In the aftermath of Britain’s historic decision to leave the EU, the pound became the barometer of markets’ hopes and fears about Brexit.
In contrast with the more buoyant performance of gilts and UK-listed shares, sterling plunged against both the dollar and the euro following last June’s referendum result, only to stabilise when expectations of a hard Brexit eased or when Theresa May’s government provided reassurances it had a plan.
But now, as the UK prime minister begins the formal divorce process that will take the country out of the EU, the pound is buffeted by many more forces, with trades against its two main currency partners likely to diverge.
With the shock of last June’s result long gone and factors at play ranging from Donald Trump’s travails to uncertainties over continental European elections, Brexit no longer looms over the currency markets as it once did.

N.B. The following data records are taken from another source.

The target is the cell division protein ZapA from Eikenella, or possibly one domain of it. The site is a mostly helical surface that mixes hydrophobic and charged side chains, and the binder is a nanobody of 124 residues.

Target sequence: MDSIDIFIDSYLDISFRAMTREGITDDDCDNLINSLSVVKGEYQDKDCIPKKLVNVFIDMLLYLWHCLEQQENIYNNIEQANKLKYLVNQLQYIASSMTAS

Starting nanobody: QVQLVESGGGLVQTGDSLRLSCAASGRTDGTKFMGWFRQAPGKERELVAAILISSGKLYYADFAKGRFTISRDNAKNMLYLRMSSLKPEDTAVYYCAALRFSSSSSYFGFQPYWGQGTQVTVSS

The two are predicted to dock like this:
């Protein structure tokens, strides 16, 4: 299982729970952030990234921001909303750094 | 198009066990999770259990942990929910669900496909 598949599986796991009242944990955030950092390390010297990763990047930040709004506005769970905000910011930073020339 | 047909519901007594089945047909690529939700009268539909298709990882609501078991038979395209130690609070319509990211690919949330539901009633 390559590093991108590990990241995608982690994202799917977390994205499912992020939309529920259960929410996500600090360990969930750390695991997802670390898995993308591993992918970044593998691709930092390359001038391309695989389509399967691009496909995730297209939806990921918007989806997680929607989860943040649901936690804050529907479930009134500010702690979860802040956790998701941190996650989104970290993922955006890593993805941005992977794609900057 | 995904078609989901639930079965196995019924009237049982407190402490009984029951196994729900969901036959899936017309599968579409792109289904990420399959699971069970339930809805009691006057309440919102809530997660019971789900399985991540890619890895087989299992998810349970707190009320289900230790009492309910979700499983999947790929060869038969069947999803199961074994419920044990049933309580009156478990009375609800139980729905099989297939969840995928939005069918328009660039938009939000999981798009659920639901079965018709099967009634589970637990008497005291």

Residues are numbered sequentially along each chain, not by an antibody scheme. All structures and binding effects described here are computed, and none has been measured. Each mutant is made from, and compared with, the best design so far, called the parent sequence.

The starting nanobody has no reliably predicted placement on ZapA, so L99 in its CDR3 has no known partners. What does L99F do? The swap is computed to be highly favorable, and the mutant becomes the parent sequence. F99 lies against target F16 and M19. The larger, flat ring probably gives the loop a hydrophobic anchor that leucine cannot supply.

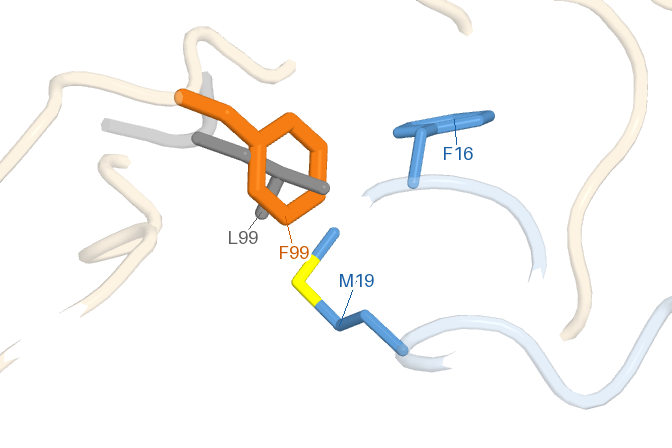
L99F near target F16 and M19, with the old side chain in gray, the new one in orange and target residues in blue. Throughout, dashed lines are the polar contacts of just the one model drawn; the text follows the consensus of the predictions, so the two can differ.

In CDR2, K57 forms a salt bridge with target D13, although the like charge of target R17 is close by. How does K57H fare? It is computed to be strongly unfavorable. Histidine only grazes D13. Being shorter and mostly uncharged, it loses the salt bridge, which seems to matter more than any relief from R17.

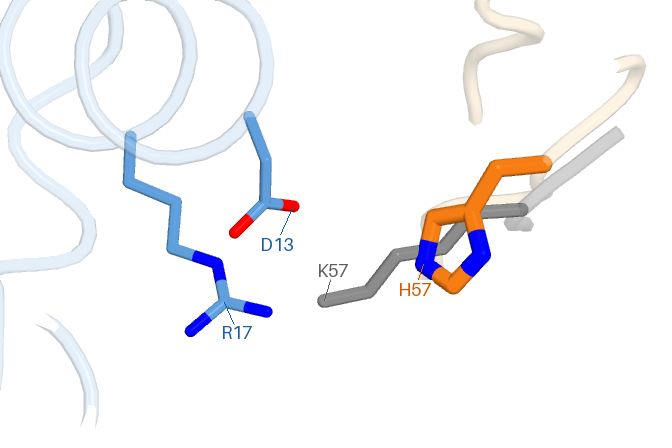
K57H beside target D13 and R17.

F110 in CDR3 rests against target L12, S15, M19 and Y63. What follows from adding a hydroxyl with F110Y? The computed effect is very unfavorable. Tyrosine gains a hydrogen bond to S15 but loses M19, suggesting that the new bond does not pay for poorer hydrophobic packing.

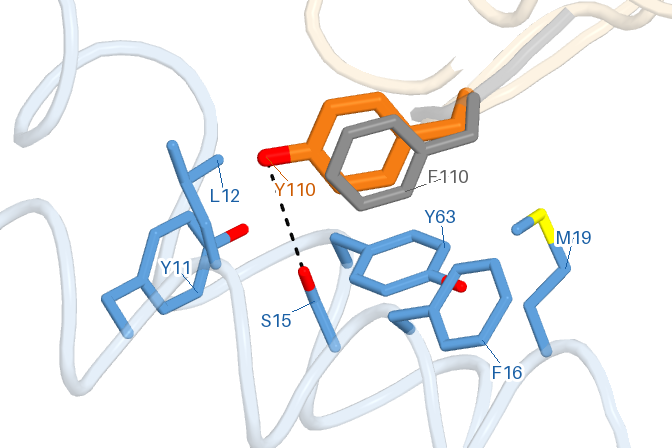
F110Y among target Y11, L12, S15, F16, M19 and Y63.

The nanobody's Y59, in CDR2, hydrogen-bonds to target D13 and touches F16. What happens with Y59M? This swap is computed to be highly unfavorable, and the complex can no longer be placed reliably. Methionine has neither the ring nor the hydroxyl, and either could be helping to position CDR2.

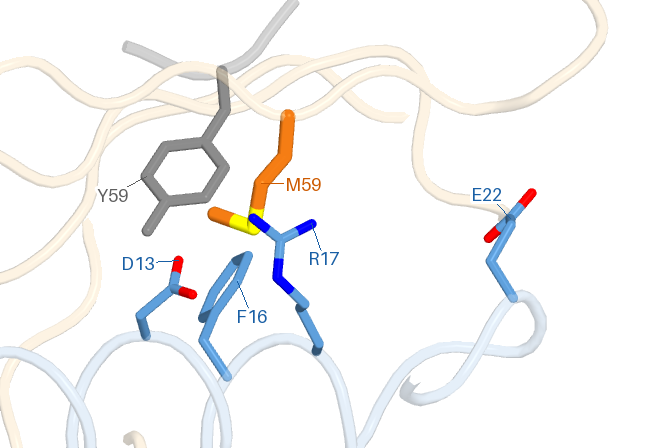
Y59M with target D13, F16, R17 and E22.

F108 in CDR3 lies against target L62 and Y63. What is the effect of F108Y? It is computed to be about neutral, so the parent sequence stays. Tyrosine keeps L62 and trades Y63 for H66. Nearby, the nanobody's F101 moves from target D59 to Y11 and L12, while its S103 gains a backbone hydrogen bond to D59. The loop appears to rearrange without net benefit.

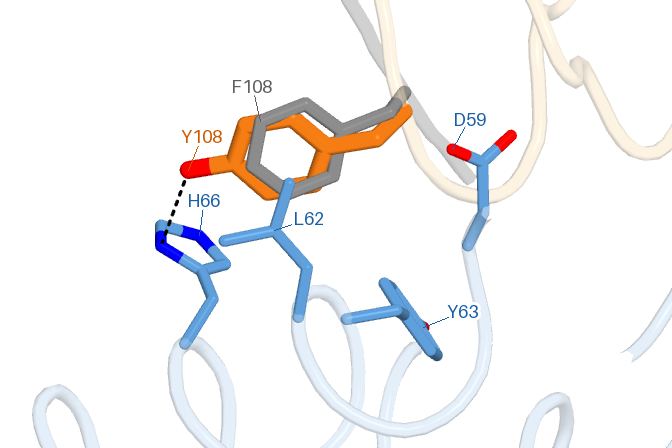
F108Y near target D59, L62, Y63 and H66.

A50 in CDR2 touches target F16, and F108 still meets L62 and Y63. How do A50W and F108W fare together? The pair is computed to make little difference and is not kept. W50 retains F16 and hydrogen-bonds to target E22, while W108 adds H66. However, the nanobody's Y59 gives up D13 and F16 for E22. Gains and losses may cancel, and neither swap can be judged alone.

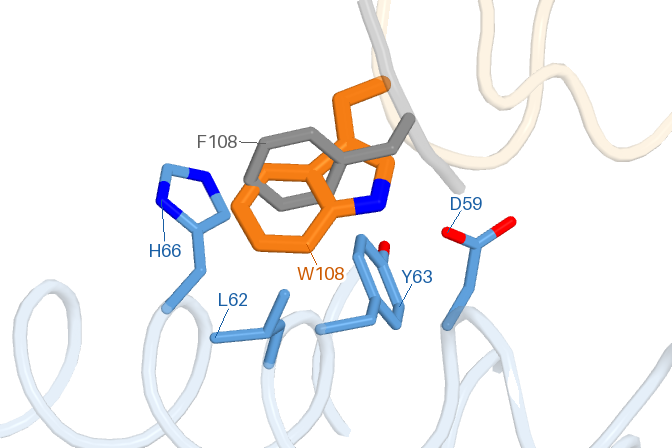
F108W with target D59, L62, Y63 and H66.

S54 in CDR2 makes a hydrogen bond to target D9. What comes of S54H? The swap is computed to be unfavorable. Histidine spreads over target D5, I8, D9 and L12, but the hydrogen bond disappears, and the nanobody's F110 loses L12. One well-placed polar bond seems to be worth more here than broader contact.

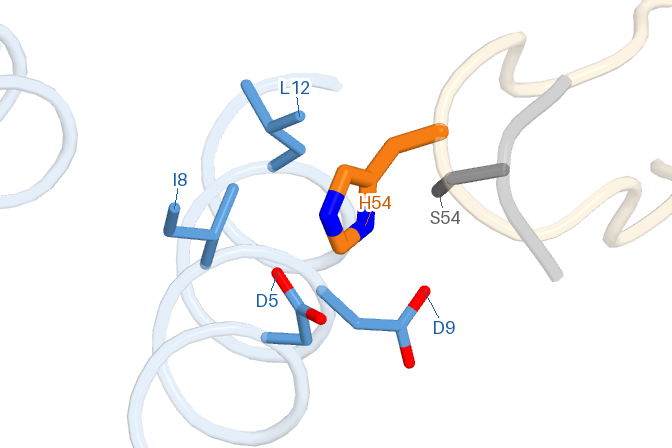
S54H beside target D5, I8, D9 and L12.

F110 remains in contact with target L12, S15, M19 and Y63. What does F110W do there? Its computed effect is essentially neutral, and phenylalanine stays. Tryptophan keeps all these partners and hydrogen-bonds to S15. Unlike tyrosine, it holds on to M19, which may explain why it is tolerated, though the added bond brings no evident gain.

The question facing investors is whether the respite sterling has won will prove shortlived as the unprecedented exit negotiations with the EU begin, or whether the nascent shift in the markets proves more lasting.
Kit Juckes, a strategist at Société Générale, highlights the importance of some of the other variables affecting the currency markets.
Among them are uncertainty about whether Mr Trump, who recently failed in his bid to transform the US healthcare system, will be able to enact ambitious tax reform, France’s turbulent presidential election and speculation that the European Central Bank might move to rein in its huge asset purchase programme.
“Brexit in itself isn’t enough to swamp those other big drivers,” Mr Juckes says, although he adds that Mrs May’s negotiations will still influence the pound.
Mr Juckes, like many other analysts, doubts that the pound has much further to fall against the dollar, after having slid 17 per cent since the June 23 referendum, a period when selling sterling against the US currency was the way to make money.
“Once you got to $1.20 it became less easy,” Mr Juckes says of the currency, which on Wednesday traded at about $1.24 and was worth 86.60p against the euro. “It is at the bottom end in terms of valuation [against the dollar].”
His concerns have only been reinforced by questions over whether Mr Trump will be able to deliver the tax cuts and infrastructure boom that enthused markets. “Cable”, the currency market’s shorthand for sterling’s rate against the dollar, has risen 2.9 per cent since mid-March.
Mr Juckes argues that ditching the pound for the euro “looks the easy, better trade” for investors who remain bearish on sterling because of Brexit.
Indeed, many analysts expect the euro to be strong over coming months if the eurozone economy continues to improve and forces the ECB to focus on winding down its quantitative easing and programme. Defeat for Marine Le Pen, the far-right candidate, in France’s presidential election, which is decided in May, could provide a further boost.
“There is a huge prospect for rate support for the euro over the next few months,” says Richard Benson of Millennium Global Investments.
That may spell the end of an unusual period in which the pound’s movements against the dollar and the euro were more often than not in sync.
“Clearly Brexit has been the dominant story and has been the key driver of both exchange rates,” says Ugo Lancioni, a fixed income and currency portfolio manager at Neuberger Berman.
He notes that cable and sterling’s exchange rate with the euro traded more or less in line with each other over the past 12 months, giving a correlation of 76 per cent — compared with just 40 per cent for the preceding nine years.
But now sterling trades against the euro may return to the pattern set by previous periods of divergence — one largely determined by factors in continental Europe. During the European debt crisis in 2011-12, the pound held its own against the dollar but rose against the euro. When European growth lagged behind the UK and the US, sterling again strengthened against the euro, even though it fell against the dollar.
Should the Bank of England also tighten monetary policy the picture could be further complicated by greater sterling strength.
That is not to say the influence of Brexit on sterling is definitively at an end. “As the UK moves closer to exit, it would not be unreasonable to expect higher sterling volatility than in the past,” Mr Lancioni warns.